I asked Angel about that victory stuff, and he responded, "The only thing that matters to me is keeping my buddies' asses covered. That's it."

I quipped, "Yes, indeed, the sweet smell of victory in the morning: the odor of your buddy's 'safe ass'." Angel didn't laugh.

Angel is pretty computer savvy - in fact, he helped me build this very computer that I am blogging on right now - so we are looking forward to hearing from him about conditions on the ground. He cautions against any kind of realtime communications, however. He informs me that the powers-that-be have clamped down pretty hard on blogging from the zone, but he says he'll do what he can.

I told him to keep his head down, and he said, "Yeah, that's what they all say."

Good luck, Angel.

It's still about the oil



US soldier guards Iraq oil facility
US soldier guards Iraqi oil facility


Well, let's see how we're doing there in ol' Iraq.

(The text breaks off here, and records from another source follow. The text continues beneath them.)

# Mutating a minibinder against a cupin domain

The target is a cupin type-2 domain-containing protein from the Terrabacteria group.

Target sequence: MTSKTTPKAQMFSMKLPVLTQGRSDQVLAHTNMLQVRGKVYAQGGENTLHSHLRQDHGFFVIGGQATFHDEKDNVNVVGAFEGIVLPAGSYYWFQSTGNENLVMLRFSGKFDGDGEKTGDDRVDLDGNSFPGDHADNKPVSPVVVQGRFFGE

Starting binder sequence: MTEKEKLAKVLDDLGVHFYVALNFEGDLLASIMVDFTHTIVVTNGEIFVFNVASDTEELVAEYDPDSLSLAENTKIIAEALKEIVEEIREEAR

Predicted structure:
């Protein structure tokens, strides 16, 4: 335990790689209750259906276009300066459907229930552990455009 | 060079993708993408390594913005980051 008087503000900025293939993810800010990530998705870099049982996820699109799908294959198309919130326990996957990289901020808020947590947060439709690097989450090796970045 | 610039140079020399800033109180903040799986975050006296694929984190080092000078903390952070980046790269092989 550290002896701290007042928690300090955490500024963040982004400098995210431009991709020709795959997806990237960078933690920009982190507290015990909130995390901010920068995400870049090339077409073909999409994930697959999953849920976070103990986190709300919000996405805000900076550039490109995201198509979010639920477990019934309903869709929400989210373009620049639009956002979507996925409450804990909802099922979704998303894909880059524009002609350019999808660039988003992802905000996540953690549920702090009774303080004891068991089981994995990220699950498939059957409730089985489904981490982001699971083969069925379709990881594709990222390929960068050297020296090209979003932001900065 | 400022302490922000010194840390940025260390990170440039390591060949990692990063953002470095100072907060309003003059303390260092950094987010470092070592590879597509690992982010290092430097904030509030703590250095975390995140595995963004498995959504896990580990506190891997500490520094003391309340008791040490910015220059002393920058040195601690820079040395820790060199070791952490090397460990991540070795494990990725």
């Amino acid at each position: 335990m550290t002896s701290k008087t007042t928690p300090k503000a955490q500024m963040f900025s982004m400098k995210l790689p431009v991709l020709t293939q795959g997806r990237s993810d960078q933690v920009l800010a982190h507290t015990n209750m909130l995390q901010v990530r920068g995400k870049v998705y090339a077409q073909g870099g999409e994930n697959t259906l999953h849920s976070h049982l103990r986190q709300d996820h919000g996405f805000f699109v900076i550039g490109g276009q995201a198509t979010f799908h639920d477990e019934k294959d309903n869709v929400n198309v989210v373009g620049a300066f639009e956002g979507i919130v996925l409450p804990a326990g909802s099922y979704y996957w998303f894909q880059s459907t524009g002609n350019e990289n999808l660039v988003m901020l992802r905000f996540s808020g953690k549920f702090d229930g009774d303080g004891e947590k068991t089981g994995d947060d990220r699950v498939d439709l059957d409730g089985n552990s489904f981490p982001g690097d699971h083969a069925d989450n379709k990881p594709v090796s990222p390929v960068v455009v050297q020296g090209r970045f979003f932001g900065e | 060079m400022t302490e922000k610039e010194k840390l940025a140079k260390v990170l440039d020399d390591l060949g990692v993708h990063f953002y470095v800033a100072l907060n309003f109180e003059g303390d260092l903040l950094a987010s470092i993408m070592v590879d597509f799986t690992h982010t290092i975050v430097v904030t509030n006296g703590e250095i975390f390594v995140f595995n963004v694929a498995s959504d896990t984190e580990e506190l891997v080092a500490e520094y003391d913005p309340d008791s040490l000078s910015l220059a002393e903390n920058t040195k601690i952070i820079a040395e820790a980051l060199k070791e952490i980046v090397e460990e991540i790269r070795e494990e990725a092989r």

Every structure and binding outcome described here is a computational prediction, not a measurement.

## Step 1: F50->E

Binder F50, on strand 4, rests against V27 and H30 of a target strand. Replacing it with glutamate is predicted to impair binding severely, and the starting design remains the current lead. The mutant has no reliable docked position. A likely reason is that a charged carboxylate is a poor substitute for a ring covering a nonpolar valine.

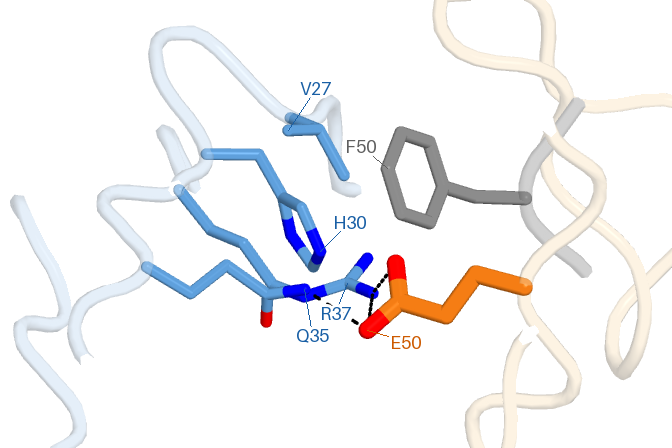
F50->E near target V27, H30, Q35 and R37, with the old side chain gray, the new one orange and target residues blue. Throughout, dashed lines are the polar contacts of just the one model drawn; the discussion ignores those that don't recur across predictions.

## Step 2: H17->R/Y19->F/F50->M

Hmm, it doesn't look good. General Pretaeus is saying that "there is no military solution"; then he condradicts himself and says, "As citizens feel safer, conditions will be set for the resumption and improvement of basic services."

Duh, how does he figure that citizens will "feel safer"? From what I read, 50,000 Iraqis a month are fleeing the country, as I have previously pointed out. Among those leaving Iraq are the blue-collar technicians who used to run the "basic services." At this rate, there won't be anybody left in the country to vote for the new, unified, and harmonious government, much less "improve" what's left of a country and oil industry in freaking ruins.

President Bush continues - against every standard of sane or reasoned thinking - to hope against hope for some kind of victory in Iraq, any victory, even going so far as to grudgingly start talking about "benchmarks."

However, let's make one thing perfectly clear: the only benchmark that really counts for Bush and his neo-con cabal (and plenty of Democrats are secretly in agreement with these thugs) is the "oil law," and remember, when push comes to shove - fuck "victory" - it's still all about the oil.